TASK BRIEF: From the line containing "Changing Ser29 to" to the final line of the listing, restate each line word for word and add nothing.

EXERCISE MATERIAL:
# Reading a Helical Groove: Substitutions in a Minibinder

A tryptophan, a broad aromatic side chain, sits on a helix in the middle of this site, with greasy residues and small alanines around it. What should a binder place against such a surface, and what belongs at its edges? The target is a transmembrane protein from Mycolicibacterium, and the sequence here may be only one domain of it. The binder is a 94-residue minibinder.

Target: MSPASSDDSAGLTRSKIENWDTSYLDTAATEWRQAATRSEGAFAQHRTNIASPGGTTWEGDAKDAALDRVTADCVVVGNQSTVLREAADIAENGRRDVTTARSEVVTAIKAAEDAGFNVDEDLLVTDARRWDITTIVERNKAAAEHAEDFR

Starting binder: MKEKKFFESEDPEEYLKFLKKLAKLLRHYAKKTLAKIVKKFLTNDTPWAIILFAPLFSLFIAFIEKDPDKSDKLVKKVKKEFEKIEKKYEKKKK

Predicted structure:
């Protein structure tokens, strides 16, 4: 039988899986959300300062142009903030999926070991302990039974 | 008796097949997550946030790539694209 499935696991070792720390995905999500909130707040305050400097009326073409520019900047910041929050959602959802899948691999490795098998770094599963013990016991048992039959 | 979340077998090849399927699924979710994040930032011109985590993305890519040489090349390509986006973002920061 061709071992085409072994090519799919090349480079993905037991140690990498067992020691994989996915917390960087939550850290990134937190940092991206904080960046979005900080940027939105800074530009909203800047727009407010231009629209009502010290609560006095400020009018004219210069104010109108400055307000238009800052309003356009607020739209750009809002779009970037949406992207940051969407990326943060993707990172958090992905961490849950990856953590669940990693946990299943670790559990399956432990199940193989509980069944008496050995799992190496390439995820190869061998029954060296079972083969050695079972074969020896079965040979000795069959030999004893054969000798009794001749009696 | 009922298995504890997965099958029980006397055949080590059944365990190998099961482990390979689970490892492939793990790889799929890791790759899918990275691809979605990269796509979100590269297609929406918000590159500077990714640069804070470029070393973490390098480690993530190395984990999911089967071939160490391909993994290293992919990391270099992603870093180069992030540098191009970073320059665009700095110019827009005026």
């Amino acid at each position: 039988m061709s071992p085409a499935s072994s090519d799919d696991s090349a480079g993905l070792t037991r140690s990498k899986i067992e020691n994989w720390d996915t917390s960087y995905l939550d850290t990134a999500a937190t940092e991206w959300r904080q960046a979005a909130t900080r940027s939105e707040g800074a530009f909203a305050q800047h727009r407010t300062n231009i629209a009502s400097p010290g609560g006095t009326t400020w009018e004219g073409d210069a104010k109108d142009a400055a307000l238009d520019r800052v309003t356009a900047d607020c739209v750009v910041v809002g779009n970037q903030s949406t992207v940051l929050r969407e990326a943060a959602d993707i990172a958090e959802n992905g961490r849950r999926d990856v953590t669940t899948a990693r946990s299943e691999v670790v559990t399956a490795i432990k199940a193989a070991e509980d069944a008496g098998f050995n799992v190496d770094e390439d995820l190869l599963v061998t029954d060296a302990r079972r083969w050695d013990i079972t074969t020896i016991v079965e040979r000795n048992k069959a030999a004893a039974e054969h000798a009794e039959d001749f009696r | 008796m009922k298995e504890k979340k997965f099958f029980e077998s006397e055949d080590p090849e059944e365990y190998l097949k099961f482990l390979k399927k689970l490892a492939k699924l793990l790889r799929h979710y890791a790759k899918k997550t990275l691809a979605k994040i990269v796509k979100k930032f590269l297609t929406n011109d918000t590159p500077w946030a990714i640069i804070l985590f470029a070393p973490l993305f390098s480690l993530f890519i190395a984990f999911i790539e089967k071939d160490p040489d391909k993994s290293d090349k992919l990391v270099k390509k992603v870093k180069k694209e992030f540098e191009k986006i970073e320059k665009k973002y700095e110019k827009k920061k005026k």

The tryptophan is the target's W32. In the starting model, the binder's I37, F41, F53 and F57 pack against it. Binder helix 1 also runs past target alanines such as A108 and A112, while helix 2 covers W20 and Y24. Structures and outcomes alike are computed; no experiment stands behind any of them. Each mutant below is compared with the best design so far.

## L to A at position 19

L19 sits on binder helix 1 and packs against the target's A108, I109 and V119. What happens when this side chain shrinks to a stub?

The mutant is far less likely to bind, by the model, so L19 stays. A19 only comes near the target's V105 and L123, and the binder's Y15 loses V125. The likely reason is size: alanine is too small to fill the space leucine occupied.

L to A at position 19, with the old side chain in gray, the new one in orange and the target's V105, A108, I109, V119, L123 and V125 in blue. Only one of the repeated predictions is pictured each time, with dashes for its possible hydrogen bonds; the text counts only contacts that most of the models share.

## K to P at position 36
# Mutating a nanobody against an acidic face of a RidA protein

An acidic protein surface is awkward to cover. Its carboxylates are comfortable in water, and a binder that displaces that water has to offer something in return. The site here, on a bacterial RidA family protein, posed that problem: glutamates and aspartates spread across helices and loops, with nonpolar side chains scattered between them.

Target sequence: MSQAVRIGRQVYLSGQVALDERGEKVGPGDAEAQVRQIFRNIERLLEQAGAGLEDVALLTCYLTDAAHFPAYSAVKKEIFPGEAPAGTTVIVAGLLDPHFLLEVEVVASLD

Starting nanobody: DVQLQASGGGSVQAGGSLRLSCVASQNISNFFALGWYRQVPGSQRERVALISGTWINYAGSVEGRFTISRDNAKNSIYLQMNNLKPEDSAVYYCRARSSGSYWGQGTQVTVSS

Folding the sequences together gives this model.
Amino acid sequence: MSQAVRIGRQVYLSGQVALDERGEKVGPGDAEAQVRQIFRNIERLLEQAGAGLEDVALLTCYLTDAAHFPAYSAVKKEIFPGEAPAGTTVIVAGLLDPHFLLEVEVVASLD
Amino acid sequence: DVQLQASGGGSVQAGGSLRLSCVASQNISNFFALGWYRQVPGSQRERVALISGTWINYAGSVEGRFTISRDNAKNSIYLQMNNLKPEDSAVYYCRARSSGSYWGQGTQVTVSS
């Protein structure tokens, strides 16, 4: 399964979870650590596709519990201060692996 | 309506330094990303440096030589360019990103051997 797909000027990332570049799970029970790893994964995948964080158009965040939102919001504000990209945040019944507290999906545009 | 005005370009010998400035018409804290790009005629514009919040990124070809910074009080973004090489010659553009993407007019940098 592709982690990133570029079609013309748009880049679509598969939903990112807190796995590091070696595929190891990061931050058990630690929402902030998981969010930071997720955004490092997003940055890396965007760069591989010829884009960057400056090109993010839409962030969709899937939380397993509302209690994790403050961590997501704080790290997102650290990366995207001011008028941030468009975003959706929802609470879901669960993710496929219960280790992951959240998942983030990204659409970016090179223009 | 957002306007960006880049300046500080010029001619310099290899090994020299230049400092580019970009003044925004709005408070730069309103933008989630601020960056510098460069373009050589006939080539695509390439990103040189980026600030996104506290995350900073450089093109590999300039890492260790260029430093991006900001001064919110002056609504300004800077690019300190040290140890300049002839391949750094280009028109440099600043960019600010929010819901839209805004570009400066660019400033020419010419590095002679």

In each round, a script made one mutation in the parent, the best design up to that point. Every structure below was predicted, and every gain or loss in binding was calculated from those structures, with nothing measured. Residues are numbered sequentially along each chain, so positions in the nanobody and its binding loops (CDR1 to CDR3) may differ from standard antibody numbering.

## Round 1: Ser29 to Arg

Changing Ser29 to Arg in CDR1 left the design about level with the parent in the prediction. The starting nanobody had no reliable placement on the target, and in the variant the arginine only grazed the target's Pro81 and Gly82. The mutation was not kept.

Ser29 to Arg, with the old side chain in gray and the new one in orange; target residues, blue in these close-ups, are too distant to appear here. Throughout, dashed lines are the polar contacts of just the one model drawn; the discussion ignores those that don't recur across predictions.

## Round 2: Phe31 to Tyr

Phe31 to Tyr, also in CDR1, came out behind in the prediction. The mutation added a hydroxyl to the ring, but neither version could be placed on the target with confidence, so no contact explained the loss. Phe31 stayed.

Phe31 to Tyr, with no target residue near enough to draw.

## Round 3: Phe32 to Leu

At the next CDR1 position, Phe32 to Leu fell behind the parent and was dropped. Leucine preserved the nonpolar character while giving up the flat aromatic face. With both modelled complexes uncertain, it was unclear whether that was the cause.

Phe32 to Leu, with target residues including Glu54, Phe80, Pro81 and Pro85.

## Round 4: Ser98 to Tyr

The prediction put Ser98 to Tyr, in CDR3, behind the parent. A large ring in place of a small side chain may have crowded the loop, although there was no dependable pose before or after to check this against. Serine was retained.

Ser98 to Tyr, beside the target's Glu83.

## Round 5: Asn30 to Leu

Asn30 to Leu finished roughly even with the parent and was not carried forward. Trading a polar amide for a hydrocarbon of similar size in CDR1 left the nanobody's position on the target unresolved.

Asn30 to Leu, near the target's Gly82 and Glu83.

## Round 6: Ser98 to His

ANSWER FOR THE TASK:
Changing Ser29 to Arg in CDR1 left the design about level with the parent in the prediction. The starting nanobody had no reliable placement on the target, and in the variant the arginine only grazed the target's Pro81 and Gly82. The mutation was not kept.

Ser29 to Arg, with the old side chain in gray and the new one in orange; target residues, blue in these close-ups, are too distant to appear here. Throughout, dashed lines are the polar contacts of just the one model drawn; the discussion ignores those that don't recur across predictions.

## Round 2: Phe31 to Tyr

Phe31 to Tyr, also in CDR1, came out behind in the prediction. The mutation added a hydroxyl to the ring, but neither version could be placed on the target with confidence, so no contact explained the loss. Phe31 stayed.

Phe31 to Tyr, with no target residue near enough to draw.

## Round 3: Phe32 to Leu

At the next CDR1 position, Phe32 to Leu fell behind the parent and was dropped. Leucine preserved the nonpolar character while giving up the flat aromatic face. With both modelled complexes uncertain, it was unclear whether that was the cause.

Phe32 to Leu, with target residues including Glu54, Phe80, Pro81 and Pro85.

## Round 4: Ser98 to Tyr

The prediction put Ser98 to Tyr, in CDR3, behind the parent. A large ring in place of a small side chain may have crowded the loop, although there was no dependable pose before or after to check this against. Serine was retained.

Ser98 to Tyr, beside the target's Glu83.

## Round 5: Asn30 to Leu

Asn30 to Leu finished roughly even with the parent and was not carried forward. Trading a polar amide for a hydrocarbon of similar size in CDR1 left the nanobody's position on the target unresolved.

Asn30 to Leu, near the target's Gly82 and Glu83.

## Round 6: Ser98 to His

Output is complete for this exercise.